====== RECORDS PROVIDED ======

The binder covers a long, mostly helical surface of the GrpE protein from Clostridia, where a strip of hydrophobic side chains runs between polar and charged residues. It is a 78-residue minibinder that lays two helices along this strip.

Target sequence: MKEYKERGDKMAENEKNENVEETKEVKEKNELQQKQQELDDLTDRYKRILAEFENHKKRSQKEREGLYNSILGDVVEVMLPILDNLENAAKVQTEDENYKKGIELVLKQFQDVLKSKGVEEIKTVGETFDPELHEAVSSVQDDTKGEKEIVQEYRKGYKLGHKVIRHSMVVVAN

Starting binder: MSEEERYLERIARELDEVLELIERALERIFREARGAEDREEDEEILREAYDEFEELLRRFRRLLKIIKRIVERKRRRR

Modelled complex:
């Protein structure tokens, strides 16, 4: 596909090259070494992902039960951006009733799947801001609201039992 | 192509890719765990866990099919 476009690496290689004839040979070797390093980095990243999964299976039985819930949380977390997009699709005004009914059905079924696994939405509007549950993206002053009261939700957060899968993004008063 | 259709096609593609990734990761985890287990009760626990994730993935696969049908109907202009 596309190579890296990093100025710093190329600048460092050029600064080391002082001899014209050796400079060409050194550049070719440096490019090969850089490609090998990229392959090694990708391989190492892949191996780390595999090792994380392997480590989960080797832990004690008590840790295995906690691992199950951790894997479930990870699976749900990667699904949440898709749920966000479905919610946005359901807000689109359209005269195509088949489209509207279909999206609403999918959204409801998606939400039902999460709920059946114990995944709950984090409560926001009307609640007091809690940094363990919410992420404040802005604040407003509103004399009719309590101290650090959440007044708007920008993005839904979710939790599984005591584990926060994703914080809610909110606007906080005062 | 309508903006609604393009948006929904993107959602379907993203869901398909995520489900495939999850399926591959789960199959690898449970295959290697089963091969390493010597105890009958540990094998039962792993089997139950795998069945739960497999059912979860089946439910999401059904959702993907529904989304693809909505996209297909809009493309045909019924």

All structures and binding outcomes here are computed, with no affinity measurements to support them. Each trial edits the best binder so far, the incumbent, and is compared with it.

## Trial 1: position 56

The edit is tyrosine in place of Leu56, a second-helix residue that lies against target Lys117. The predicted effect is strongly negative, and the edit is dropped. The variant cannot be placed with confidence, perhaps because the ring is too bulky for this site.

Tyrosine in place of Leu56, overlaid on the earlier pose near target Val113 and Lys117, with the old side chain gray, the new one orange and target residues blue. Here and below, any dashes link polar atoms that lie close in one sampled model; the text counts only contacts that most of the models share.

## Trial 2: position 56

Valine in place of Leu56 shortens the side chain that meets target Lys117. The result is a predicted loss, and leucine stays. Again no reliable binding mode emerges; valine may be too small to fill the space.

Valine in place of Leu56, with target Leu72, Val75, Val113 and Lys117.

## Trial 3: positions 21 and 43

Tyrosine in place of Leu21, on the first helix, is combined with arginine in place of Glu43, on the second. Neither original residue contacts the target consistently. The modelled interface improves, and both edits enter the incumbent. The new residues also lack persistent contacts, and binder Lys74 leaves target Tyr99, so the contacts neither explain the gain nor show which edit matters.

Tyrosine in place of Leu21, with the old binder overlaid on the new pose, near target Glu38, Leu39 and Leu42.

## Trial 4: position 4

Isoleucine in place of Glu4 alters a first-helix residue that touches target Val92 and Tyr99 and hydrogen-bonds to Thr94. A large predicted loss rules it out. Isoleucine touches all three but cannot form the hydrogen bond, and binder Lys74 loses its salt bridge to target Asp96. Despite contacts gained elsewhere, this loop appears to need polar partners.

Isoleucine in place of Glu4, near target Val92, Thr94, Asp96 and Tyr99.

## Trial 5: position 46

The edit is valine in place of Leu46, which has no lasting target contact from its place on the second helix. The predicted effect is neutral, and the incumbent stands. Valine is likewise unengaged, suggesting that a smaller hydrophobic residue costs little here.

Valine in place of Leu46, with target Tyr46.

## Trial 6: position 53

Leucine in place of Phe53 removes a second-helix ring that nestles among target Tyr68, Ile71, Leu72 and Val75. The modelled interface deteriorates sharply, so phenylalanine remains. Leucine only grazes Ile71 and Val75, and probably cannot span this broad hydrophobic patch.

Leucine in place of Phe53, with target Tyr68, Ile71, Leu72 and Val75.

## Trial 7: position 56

======
====== RECORDS PROVIDED ======

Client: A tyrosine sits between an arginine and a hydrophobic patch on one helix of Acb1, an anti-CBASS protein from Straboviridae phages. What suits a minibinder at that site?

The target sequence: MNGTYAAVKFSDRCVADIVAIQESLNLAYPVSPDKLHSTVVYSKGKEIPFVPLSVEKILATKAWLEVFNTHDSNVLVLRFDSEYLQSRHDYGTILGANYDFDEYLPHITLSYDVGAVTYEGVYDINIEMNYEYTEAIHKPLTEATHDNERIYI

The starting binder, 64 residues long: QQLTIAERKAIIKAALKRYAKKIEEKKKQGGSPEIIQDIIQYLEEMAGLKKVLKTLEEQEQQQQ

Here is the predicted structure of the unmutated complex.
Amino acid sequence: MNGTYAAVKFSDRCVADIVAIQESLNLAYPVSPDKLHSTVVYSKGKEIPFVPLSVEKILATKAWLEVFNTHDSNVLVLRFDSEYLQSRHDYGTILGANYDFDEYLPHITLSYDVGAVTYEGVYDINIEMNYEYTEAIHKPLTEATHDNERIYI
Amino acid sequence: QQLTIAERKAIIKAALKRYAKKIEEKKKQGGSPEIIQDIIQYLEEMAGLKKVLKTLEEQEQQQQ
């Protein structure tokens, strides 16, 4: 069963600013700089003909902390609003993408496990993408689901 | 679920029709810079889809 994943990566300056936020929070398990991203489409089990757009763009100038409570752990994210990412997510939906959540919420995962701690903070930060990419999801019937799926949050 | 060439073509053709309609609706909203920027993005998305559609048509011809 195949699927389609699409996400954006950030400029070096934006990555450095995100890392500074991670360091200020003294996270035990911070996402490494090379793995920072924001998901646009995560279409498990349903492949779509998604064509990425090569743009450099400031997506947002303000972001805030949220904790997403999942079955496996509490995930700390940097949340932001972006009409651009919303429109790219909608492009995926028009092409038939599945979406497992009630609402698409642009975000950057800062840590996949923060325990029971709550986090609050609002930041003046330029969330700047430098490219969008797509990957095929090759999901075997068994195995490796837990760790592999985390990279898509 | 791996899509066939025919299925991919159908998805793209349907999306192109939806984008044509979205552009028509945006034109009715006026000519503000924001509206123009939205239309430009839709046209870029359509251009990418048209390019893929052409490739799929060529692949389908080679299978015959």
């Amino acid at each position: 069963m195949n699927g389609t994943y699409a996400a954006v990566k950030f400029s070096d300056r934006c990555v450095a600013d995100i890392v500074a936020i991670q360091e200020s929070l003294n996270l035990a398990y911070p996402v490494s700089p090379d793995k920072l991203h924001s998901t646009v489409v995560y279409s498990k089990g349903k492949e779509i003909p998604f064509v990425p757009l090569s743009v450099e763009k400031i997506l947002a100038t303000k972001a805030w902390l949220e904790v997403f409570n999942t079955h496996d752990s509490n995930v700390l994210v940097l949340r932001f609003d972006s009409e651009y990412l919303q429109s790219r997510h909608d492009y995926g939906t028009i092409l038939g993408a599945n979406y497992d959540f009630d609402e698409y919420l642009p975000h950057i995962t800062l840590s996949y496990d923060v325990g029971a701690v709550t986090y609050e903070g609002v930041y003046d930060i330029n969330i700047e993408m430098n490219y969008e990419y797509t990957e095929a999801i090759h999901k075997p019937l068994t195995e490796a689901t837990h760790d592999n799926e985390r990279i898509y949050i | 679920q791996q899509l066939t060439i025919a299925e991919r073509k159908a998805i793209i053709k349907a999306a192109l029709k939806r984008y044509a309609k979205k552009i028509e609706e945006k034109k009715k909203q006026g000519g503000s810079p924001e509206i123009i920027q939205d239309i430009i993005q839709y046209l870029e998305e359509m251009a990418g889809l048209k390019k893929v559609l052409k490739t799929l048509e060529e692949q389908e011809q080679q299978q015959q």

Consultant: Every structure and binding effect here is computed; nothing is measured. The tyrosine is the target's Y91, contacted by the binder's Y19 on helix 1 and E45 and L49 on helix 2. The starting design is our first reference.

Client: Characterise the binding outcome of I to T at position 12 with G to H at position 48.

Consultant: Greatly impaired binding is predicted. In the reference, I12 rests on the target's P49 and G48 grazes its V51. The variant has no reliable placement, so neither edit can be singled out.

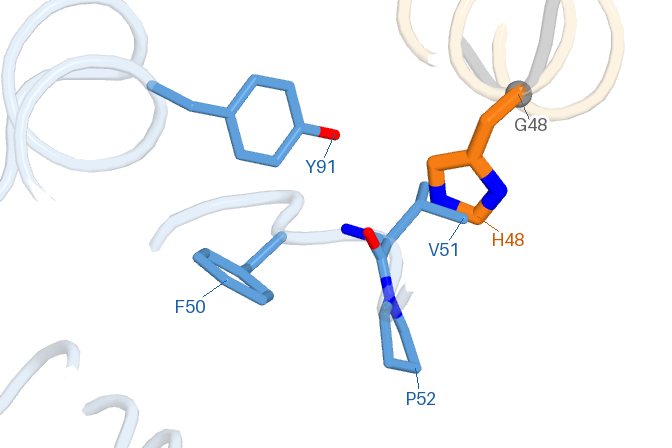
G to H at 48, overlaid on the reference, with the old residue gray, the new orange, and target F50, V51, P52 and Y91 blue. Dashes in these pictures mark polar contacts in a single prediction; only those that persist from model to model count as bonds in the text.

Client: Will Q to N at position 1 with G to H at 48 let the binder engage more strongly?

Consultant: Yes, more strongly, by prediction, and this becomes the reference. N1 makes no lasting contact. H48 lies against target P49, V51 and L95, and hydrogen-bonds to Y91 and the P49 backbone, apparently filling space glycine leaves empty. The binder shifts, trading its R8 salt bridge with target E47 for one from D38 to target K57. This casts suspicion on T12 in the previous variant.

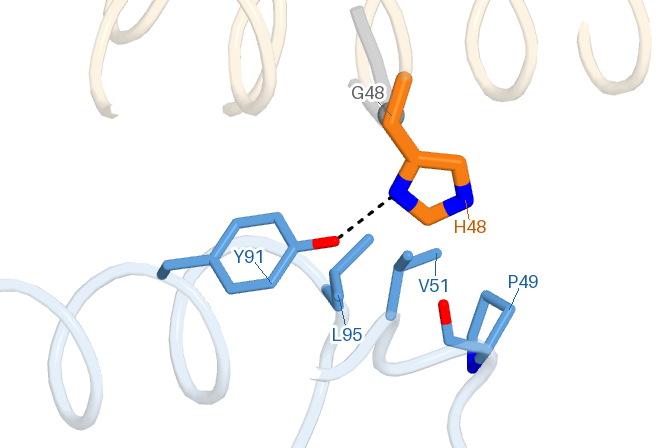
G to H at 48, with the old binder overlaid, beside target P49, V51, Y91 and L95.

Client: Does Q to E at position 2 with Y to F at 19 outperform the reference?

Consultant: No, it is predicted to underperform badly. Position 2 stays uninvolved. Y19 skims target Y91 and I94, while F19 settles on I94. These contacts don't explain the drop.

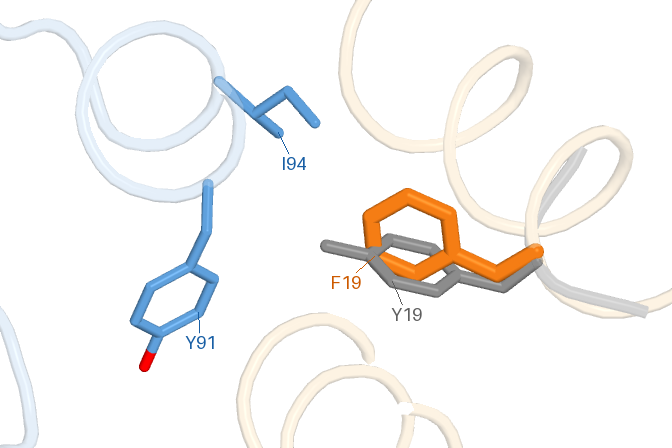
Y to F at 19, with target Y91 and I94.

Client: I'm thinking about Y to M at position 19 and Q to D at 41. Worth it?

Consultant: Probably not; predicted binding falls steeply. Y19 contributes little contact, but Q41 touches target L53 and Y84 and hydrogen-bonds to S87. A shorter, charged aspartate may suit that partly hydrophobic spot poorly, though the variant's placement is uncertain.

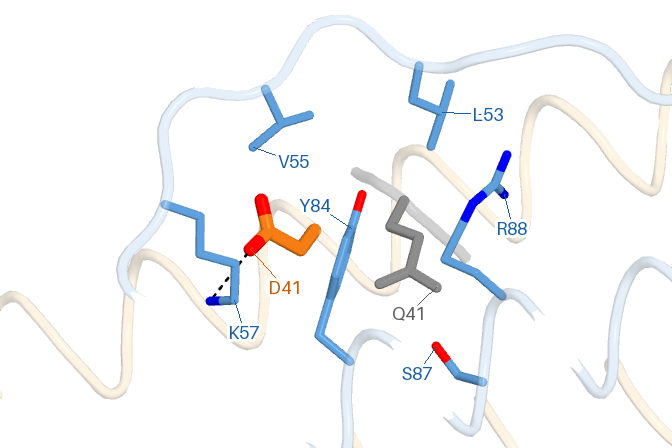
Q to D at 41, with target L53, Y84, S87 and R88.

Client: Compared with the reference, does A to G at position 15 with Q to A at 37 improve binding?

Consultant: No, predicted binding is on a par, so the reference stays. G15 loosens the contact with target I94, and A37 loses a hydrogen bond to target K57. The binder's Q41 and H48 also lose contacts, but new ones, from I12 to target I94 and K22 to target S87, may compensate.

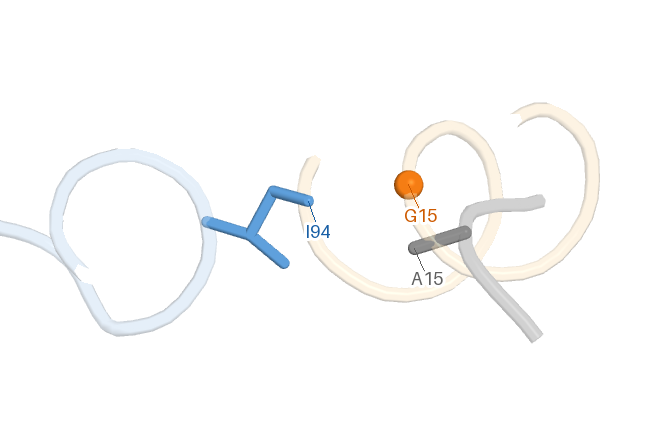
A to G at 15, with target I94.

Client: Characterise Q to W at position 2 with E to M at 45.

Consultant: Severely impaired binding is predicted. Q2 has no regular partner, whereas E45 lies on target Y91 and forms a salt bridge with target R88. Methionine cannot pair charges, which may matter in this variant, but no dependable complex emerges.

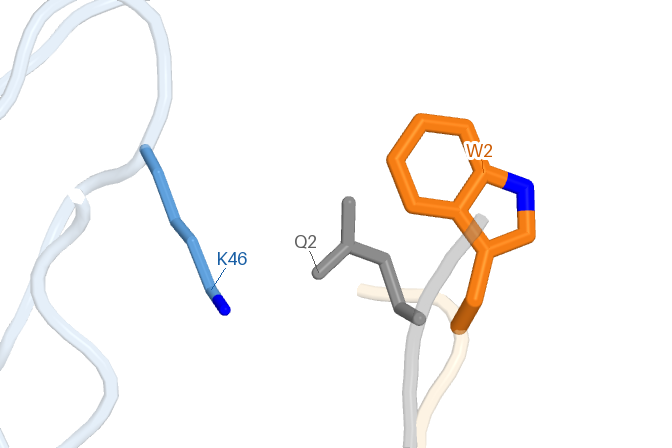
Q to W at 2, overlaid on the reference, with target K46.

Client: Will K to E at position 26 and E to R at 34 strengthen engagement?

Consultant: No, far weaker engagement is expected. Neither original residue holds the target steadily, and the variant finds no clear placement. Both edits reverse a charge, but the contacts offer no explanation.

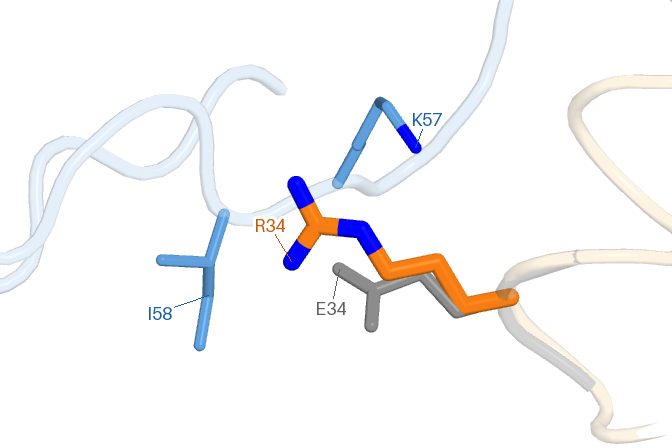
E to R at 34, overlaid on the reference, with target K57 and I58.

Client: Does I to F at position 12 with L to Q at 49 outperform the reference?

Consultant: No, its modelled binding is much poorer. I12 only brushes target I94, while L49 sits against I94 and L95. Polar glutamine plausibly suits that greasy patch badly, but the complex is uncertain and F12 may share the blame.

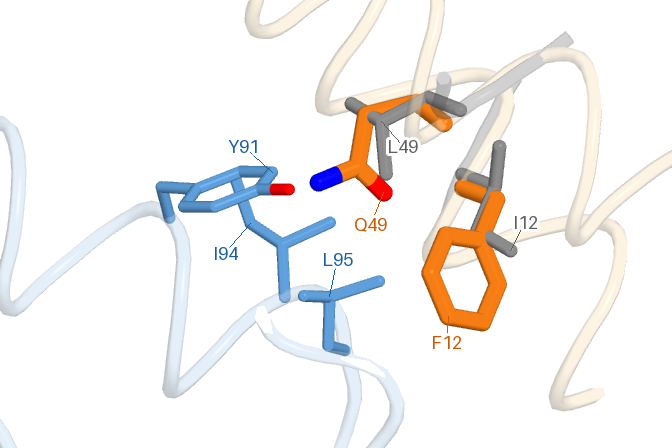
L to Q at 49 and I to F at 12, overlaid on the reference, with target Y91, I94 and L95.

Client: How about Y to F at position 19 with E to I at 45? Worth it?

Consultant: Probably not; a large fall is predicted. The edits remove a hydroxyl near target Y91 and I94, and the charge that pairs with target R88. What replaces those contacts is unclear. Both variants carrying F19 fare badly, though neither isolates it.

======

**HOW TO COMPLETE THIS TASK:** Print, word for word, the lines above that run from the line containing "Consultant: No, predicted" to the line containing "A to G at 15, with target I94.", both included. Keep the pictures out.

**TASK OUTPUT:**
Consultant: No, predicted binding is on a par, so the reference stays. G15 loosens the contact with target I94, and A37 loses a hydrogen bond to target K57. The binder's Q41 and H48 also lose contacts, but new ones, from I12 to target I94 and K22 to target S87, may compensate.

A to G at 15, with target I94.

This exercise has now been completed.